В детстве у меня была игрушка, такие еще иногда называли «танцующими». Маленький деревянный ослик на цилиндрическом основании, шнурок соединял между собой крошечные детальки его туловища. Если нажать пальцем на базу игрушки снизу, ослик заваливался. Но стоило снять палец с кнопки, и ослик тут же возвращался в прежнее стойкое положение.

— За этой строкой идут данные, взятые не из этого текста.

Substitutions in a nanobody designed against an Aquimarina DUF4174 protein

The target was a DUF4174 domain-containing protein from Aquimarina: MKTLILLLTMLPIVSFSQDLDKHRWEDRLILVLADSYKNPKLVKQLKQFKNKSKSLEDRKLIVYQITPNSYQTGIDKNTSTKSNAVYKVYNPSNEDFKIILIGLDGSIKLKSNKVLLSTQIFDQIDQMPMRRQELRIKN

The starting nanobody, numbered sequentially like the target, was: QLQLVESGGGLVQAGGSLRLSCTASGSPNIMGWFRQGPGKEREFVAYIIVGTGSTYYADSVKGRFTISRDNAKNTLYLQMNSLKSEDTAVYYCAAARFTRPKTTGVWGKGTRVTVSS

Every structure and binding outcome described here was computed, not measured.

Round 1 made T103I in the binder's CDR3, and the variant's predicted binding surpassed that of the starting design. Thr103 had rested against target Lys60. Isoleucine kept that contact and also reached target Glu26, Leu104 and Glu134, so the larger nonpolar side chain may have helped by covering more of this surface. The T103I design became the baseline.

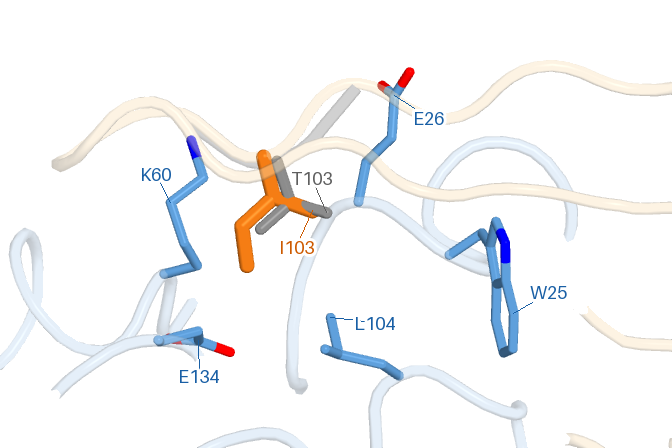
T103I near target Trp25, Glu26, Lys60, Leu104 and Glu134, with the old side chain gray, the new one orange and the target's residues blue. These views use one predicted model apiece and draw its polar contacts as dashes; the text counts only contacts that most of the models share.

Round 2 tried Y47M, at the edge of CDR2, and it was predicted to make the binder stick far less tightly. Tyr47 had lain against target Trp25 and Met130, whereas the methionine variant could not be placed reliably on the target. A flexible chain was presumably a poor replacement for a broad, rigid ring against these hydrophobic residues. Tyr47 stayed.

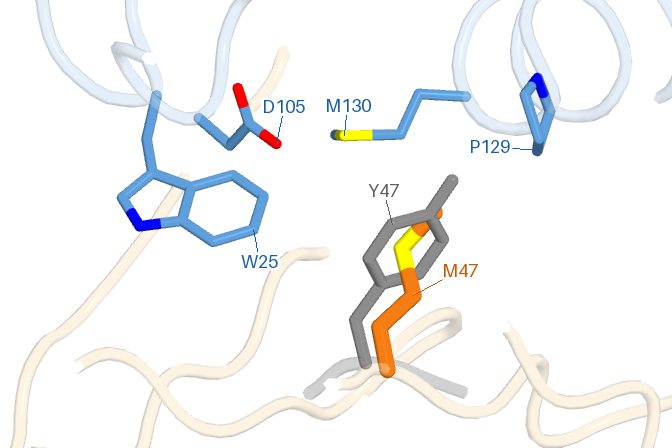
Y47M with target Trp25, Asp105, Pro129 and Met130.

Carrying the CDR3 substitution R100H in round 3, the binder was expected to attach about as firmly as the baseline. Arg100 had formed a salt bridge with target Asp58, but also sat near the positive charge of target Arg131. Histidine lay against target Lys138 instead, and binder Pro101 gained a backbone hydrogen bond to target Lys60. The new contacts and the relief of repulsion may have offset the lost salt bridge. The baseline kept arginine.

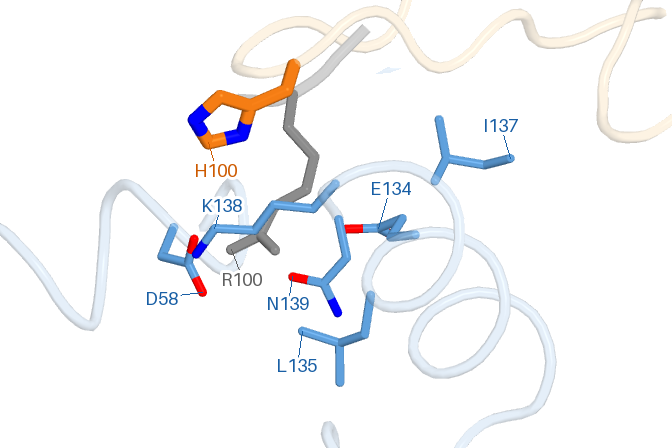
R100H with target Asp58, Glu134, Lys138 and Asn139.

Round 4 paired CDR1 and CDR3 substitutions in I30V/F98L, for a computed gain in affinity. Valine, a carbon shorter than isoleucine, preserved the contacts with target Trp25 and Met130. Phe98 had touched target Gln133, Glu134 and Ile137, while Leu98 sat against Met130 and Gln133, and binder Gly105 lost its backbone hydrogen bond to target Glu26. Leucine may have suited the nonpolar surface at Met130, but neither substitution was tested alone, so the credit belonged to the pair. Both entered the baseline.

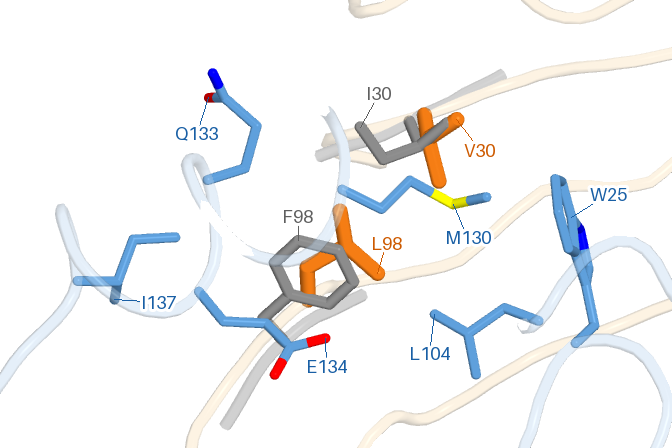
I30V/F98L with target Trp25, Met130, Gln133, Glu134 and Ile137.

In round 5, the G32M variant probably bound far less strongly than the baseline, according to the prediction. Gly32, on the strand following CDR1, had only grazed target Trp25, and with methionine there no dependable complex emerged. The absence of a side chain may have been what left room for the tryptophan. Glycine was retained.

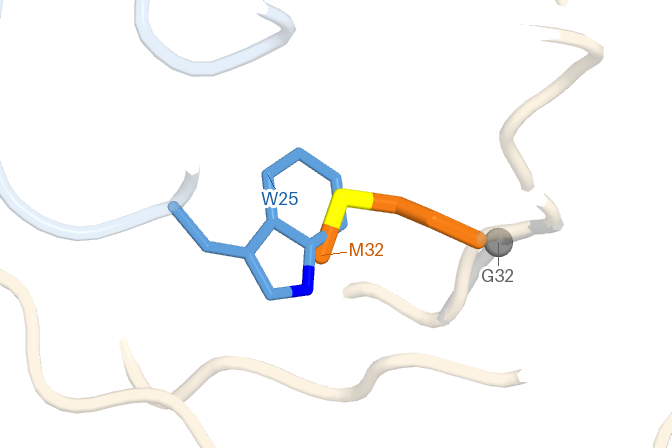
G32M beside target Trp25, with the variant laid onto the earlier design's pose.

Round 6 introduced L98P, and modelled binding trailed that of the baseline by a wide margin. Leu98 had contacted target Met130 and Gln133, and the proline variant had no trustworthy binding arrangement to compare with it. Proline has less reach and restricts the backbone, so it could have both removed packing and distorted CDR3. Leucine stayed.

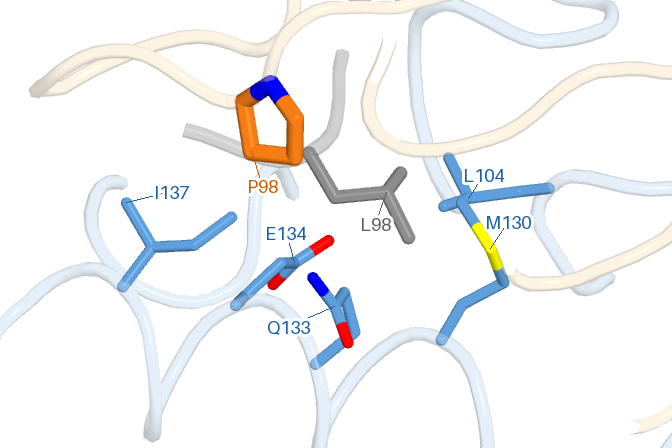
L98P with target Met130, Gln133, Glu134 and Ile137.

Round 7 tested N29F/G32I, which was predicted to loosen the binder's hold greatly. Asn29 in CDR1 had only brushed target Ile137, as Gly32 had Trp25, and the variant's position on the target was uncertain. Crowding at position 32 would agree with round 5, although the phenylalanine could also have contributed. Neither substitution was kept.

Мадделена испуганно вскрикивает. Точь-в-точь как мой игрушечный ослик, Мария подскакивает с пола церкви. Пятками она упирается в пол, а все остальное тело резко вздымается вверх, как будто его дернул какой-то невидимый кукольник. Только в отличие от моего ослика Мария продолжает шататься. Ее тело кажется тряпичным. С закрытыми глазами она покачивается из стороны в сторону, как будто ее носит по волнам. Я приподнимаюсь, чтобы скамейки не мешали смотреть, и вижу, что Мария стоит на самых цыпочках. Уже то, что живой человек встал в такую позицию, кажется невозможным, не говоря уже о том, чтобы так долго его удерживать. Ее центр тяжести не то что смещен, он как будто вообще отсутствует. Дэвиду Блейну есть чему поучиться.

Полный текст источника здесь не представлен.